WORK ITEM: Write out the lines below exactly, beginning at the one with "6. With p.Tyr31Arg, the" and stopping after the one with "The p.Met24His mutation"; the pictures are not copied.

Dataset records:
▬▬▬▬▬▬

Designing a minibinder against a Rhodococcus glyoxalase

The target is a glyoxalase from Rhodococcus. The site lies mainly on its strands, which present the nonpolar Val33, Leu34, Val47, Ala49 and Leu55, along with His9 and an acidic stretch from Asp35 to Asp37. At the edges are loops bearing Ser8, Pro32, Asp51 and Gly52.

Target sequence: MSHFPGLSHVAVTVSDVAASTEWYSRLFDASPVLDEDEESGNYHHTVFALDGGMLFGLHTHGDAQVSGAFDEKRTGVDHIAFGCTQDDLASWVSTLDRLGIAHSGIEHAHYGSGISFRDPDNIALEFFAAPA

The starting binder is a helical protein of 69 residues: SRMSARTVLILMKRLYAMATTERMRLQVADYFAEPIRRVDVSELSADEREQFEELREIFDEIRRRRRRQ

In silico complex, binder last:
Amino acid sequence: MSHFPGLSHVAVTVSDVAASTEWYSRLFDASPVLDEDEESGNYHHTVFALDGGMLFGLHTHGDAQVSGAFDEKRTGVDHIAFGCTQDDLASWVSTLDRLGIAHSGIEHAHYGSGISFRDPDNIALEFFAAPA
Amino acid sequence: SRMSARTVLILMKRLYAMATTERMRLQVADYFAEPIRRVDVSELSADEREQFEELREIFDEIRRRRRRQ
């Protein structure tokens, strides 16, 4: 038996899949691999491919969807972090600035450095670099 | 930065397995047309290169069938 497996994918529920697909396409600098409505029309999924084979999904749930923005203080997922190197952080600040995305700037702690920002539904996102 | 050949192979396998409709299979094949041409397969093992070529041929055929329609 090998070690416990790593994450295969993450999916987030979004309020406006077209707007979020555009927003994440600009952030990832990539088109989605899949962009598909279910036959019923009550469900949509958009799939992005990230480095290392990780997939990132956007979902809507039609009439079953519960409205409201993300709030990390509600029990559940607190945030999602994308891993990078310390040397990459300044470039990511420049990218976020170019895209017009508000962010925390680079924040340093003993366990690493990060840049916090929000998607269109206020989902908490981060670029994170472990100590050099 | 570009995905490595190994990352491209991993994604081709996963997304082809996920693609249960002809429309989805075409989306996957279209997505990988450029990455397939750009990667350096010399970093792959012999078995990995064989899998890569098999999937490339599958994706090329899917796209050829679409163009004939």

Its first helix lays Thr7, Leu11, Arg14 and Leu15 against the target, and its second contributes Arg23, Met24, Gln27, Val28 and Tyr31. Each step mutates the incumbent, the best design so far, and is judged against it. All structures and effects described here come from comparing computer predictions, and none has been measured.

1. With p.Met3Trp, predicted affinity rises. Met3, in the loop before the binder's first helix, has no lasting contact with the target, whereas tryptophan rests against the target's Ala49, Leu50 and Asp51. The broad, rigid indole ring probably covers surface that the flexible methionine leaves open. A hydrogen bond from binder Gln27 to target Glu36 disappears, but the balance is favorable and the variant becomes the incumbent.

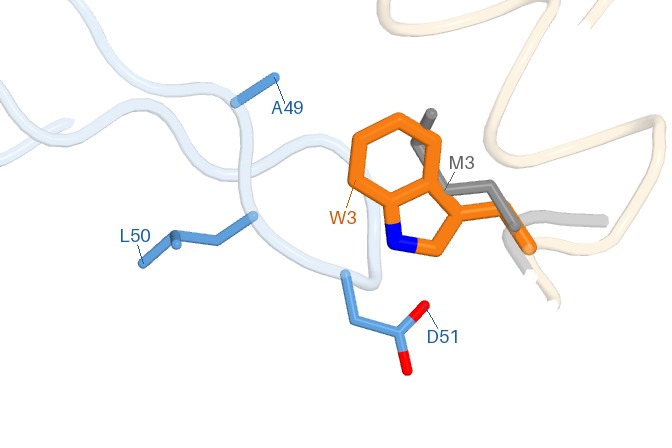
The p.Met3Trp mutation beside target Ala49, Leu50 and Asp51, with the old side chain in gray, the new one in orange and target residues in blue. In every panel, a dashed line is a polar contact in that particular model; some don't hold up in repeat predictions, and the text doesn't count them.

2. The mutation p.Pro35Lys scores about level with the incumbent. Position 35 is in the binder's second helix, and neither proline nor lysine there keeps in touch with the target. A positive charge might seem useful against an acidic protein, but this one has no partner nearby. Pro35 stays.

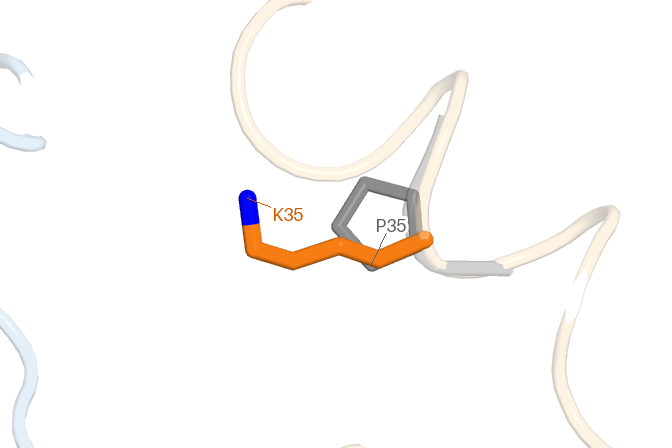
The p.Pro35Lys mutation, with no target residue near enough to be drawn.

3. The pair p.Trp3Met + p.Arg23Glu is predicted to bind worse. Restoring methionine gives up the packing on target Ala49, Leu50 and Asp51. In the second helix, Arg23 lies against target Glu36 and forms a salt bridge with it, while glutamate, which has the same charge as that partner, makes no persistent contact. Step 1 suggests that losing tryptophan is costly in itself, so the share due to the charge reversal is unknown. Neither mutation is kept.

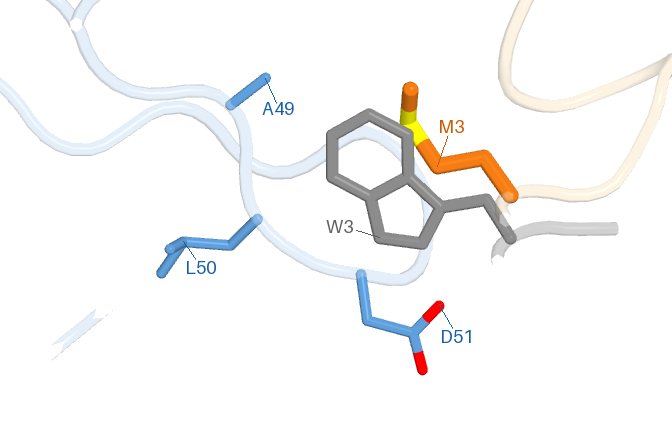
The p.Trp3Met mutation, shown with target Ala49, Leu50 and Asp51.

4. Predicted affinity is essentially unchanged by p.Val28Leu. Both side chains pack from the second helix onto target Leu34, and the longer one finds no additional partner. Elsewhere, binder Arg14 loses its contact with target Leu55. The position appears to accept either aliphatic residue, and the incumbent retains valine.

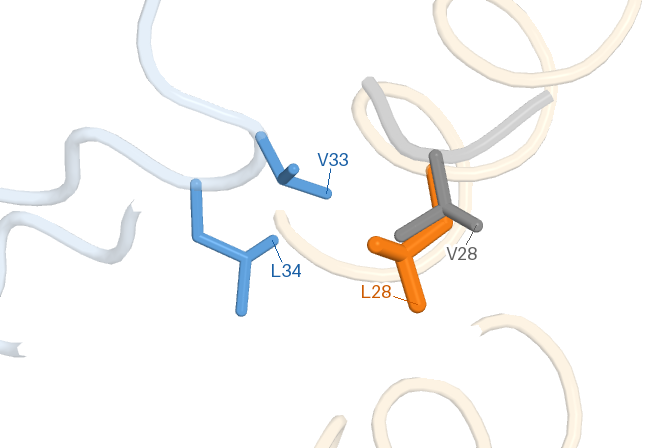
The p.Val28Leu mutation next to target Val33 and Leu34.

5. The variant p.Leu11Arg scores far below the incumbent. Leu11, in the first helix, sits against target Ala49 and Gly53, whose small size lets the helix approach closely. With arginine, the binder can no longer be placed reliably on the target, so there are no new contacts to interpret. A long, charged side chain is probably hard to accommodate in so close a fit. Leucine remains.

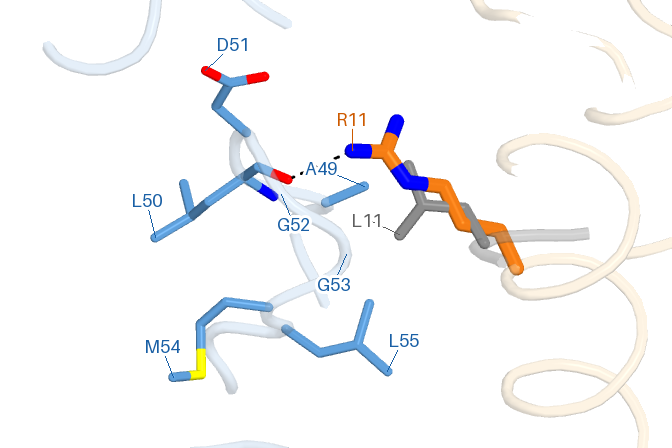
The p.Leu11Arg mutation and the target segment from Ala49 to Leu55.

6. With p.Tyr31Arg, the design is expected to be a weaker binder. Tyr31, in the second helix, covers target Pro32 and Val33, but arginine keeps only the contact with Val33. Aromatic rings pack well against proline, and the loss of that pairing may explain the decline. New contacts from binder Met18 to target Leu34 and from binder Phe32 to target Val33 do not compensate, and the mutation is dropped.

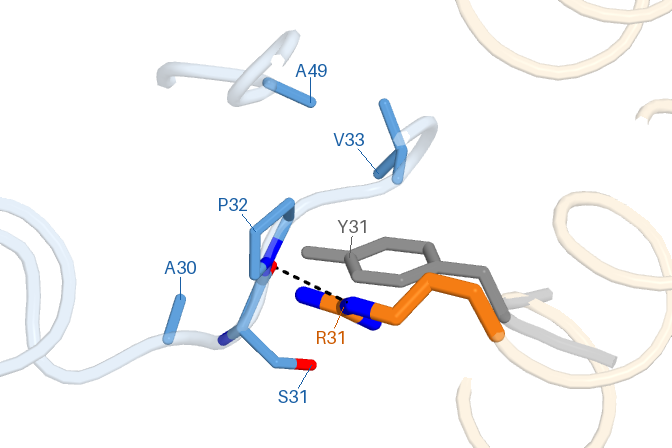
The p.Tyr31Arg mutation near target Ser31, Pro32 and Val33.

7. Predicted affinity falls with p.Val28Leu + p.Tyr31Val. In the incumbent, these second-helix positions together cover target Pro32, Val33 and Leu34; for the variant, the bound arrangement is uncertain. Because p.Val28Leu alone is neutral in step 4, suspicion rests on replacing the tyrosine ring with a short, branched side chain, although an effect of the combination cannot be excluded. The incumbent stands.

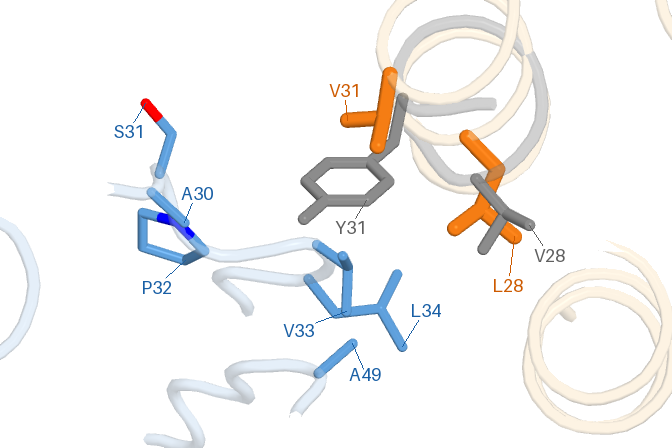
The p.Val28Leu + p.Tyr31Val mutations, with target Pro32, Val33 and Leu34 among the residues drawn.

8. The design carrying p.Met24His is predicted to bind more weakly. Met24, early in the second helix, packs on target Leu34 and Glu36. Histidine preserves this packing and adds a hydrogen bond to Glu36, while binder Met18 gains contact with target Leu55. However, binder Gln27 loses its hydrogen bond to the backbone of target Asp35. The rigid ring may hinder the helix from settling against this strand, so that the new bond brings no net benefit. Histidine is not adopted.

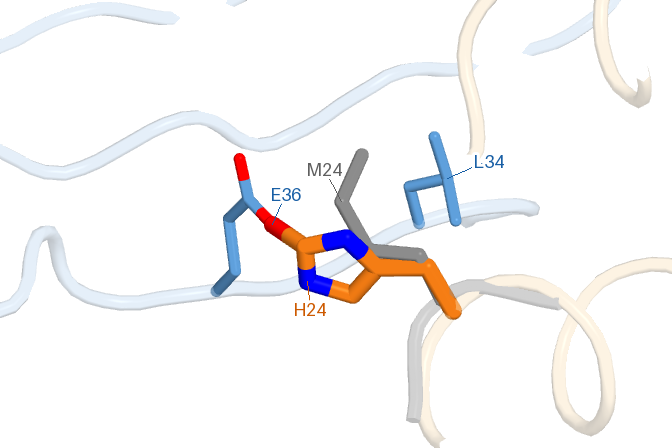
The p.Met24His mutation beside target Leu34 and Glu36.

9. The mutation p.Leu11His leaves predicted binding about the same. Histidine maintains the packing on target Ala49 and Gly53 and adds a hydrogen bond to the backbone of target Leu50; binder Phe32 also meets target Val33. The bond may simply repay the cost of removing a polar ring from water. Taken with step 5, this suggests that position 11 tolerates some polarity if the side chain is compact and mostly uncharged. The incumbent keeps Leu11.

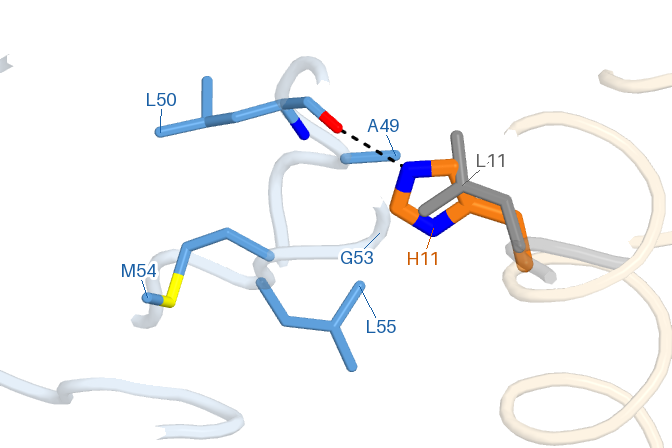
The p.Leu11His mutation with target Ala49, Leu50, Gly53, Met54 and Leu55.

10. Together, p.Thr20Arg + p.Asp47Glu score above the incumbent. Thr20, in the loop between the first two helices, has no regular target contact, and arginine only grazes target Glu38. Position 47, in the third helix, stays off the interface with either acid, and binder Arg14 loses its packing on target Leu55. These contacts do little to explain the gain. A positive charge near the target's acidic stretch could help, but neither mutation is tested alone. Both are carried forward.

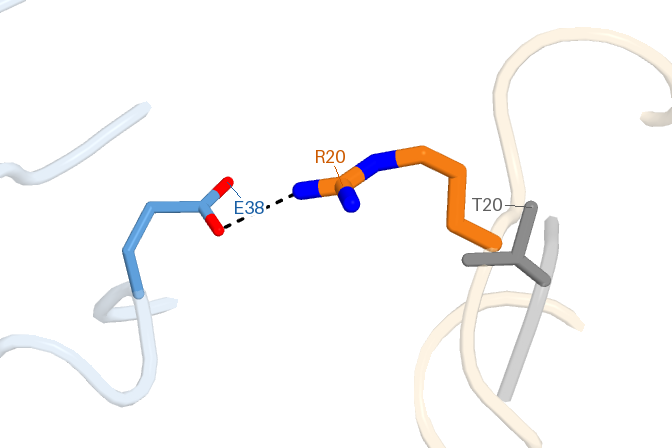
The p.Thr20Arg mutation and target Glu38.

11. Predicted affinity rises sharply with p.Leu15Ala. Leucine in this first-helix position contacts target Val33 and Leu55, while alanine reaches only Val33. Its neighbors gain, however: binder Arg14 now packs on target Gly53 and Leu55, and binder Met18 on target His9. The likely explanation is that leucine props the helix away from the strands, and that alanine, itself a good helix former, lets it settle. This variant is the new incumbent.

▬▬▬▬▬▬

ANSWER SECTION:
6. With p.Tyr31Arg, the design is expected to be a weaker binder. Tyr31, in the second helix, covers target Pro32 and Val33, but arginine keeps only the contact with Val33. Aromatic rings pack well against proline, and the loss of that pairing may explain the decline. New contacts from binder Met18 to target Leu34 and from binder Phe32 to target Val33 do not compensate, and the mutation is dropped.

The p.Tyr31Arg mutation near target Ser31, Pro32 and Val33.

7. Predicted affinity falls with p.Val28Leu + p.Tyr31Val. In the incumbent, these second-helix positions together cover target Pro32, Val33 and Leu34; for the variant, the bound arrangement is uncertain. Because p.Val28Leu alone is neutral in step 4, suspicion rests on replacing the tyrosine ring with a short, branched side chain, although an effect of the combination cannot be excluded. The incumbent stands.

The p.Val28Leu + p.Tyr31Val mutations, with target Pro32, Val33 and Leu34 among the residues drawn.

8. The design carrying p.Met24His is predicted to bind more weakly. Met24, early in the second helix, packs on target Leu34 and Glu36. Histidine preserves this packing and adds a hydrogen bond to Glu36, while binder Met18 gains contact with target Leu55. However, binder Gln27 loses its hydrogen bond to the backbone of target Asp35. The rigid ring may hinder the helix from settling against this strand, so that the new bond brings no net benefit. Histidine is not adopted.

The p.Met24His mutation beside target Leu34 and Glu36.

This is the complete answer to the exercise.